Andererseits haben Frischs veröffentlichte Tagebücher aus den Jahren nach dem Zweiten Weltkrieg (Tagebuch 1946-1949) oder aus den sechziger Jahren (Tagebuch 1966-1971) wiederum romanhafte Züge und sind keineswegs krude Mitschriften der laufenden Ereignisse. Solche Mitschriften finden sich vielmehr in den sogenannten Notizheften, aus denen bisher nur wenige Passagen veröffentlicht wurden.
Im Max Frisch-Archiv werden über hundert solcher Notizhefte aufbewahrt.

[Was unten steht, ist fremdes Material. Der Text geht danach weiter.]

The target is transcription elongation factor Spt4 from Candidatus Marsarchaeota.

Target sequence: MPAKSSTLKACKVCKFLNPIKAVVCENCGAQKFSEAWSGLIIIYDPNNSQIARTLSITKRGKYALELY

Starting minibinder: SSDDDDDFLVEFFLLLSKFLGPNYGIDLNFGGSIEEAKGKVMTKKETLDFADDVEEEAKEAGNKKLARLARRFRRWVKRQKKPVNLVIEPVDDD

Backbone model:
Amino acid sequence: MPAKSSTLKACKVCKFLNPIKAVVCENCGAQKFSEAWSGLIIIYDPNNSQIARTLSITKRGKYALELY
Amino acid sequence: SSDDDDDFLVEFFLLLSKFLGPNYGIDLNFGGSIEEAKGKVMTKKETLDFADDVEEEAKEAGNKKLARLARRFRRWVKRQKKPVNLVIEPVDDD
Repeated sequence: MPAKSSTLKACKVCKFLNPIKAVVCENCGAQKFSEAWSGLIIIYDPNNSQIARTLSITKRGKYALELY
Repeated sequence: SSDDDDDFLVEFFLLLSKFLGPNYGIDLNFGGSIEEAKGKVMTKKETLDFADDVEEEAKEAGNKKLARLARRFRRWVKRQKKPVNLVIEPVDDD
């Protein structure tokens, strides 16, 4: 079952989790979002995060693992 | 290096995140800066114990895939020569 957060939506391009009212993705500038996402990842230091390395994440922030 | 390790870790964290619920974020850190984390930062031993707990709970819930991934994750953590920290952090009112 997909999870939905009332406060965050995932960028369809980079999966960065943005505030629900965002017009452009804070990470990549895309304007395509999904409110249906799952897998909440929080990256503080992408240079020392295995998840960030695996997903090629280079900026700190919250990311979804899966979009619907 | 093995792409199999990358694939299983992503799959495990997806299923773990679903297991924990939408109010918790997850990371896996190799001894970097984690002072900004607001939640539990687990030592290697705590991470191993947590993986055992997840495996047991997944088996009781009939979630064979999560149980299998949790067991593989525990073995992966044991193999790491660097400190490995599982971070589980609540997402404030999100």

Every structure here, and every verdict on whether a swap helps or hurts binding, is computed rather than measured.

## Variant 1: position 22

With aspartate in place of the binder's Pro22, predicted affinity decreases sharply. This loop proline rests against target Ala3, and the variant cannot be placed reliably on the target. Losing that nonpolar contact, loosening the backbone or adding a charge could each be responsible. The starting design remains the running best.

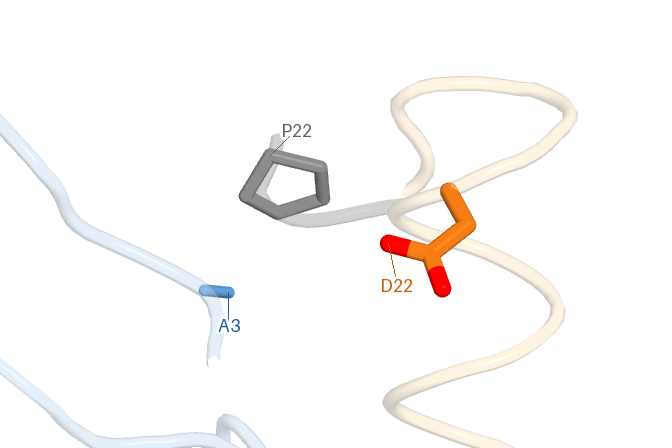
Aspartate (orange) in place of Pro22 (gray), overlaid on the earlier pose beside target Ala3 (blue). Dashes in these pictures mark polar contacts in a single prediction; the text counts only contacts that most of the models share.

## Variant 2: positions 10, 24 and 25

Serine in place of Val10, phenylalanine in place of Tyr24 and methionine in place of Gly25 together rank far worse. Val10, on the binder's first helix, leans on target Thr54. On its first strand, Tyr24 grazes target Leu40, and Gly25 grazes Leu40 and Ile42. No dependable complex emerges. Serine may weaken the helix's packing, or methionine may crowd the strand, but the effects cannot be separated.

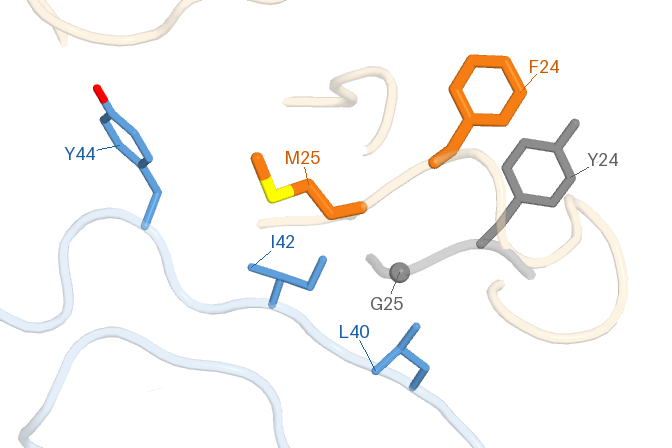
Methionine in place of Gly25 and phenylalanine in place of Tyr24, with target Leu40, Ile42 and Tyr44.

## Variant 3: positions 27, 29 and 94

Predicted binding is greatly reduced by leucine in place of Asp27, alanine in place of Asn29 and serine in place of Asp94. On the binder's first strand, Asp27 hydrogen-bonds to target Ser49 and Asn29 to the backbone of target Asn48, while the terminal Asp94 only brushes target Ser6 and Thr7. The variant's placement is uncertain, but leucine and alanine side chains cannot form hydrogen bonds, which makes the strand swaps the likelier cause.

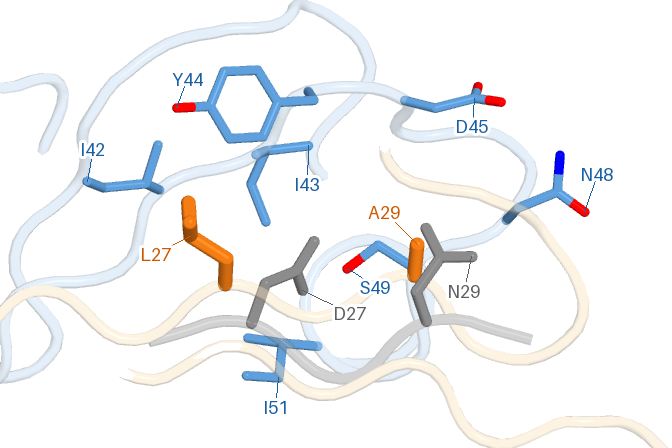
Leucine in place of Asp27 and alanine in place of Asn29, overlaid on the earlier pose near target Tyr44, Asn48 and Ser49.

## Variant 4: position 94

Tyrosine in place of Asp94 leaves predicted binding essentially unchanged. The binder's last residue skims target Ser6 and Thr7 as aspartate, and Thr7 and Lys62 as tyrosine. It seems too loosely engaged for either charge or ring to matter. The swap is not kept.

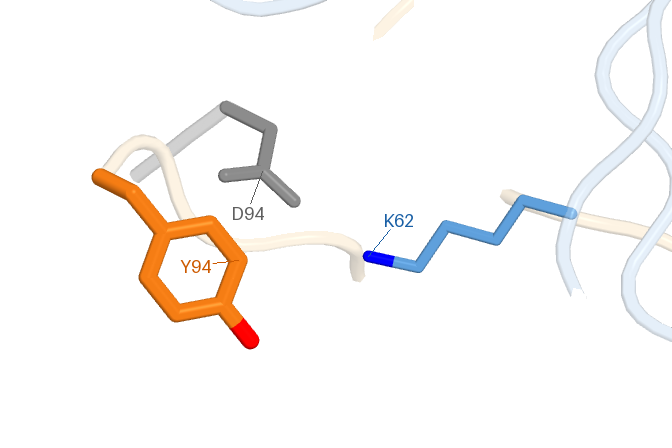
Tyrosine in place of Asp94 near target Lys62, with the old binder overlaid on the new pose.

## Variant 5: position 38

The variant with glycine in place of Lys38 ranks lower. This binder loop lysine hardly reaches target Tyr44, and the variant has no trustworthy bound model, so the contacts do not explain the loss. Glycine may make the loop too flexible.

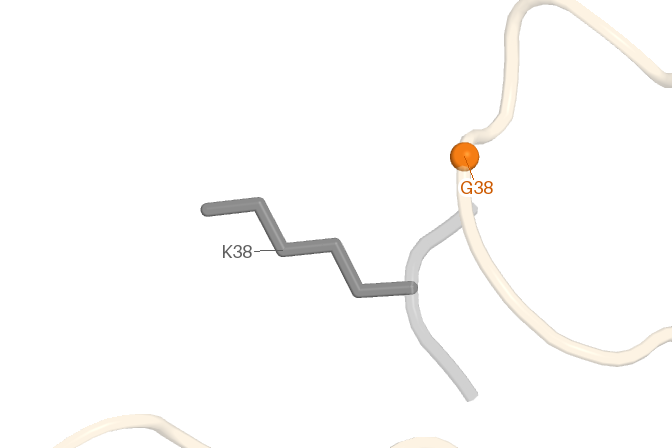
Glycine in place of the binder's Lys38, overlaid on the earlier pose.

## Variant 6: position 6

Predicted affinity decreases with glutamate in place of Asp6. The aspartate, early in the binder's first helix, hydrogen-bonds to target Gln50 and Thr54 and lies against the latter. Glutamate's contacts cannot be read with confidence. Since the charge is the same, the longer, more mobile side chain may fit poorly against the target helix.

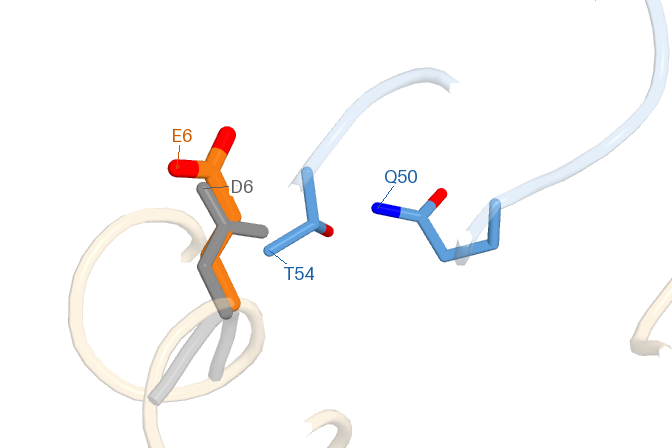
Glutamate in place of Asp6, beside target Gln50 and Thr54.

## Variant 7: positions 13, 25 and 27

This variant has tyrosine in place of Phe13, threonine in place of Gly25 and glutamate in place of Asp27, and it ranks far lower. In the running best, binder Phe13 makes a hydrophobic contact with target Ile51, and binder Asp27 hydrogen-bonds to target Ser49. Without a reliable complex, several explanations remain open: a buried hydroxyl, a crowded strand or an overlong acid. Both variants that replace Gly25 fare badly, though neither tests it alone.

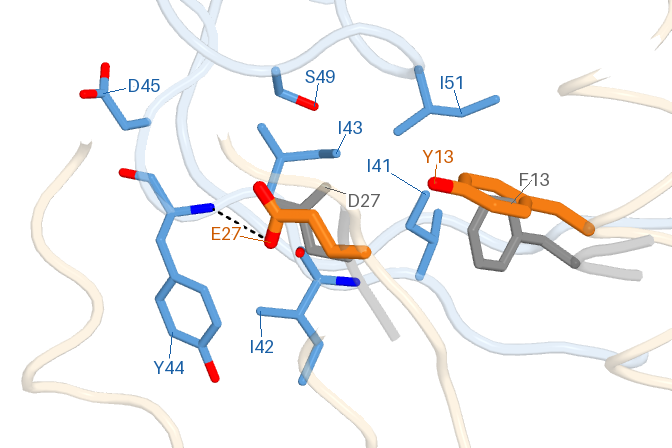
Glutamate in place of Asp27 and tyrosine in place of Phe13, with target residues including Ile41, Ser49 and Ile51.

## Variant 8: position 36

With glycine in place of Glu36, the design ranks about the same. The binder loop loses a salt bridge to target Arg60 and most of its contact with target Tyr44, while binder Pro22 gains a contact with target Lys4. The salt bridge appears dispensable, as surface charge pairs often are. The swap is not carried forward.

Über das Arbeitsverfahren an diesen „Tagebuchblättern“ hat Frisch selbst Genaues gesagt: „Tagebuchblätter“, schreibt er 1949, „sind Erzeugnisse in den Pausen, Notizen unterwegs, Einfälle in einem Wartezimmer, im Kaffeehaus, in der Bahn oder am Feierabend, bevor man das Licht löscht; es sind, ihrer Adresse nach, immer Notizen an den Schreiber selbst, Briefe ohne Empfänger; ihr Reiz, ihr wesentlicher Reiz ist das Selbstgespräch, die Aussage ohne Stimme, der Umgang eines Geistes mit sich selbst.“
Die Notizhefte bilden also den noch unbearbeiteten Rohstoff der späteren literarischen Arbeit. Ihre Texte, ihre Anlage und ihre Ästhetik zu verfolgen, ist daher hoch interessant für alle, die an der Arbeit in literarischen Werkstätten interessiert sind. Bis zum 28. September haben sie Zeit, sich die Hefte in Zürich anzuschauen und wenig später (etwa im Restaurant/Café La Terrasse, Limmatquai 3) Tagebuchtexte zu lesen, die Frisch in genau diesem Café vor vielen Jahrzehnten geschrieben hat.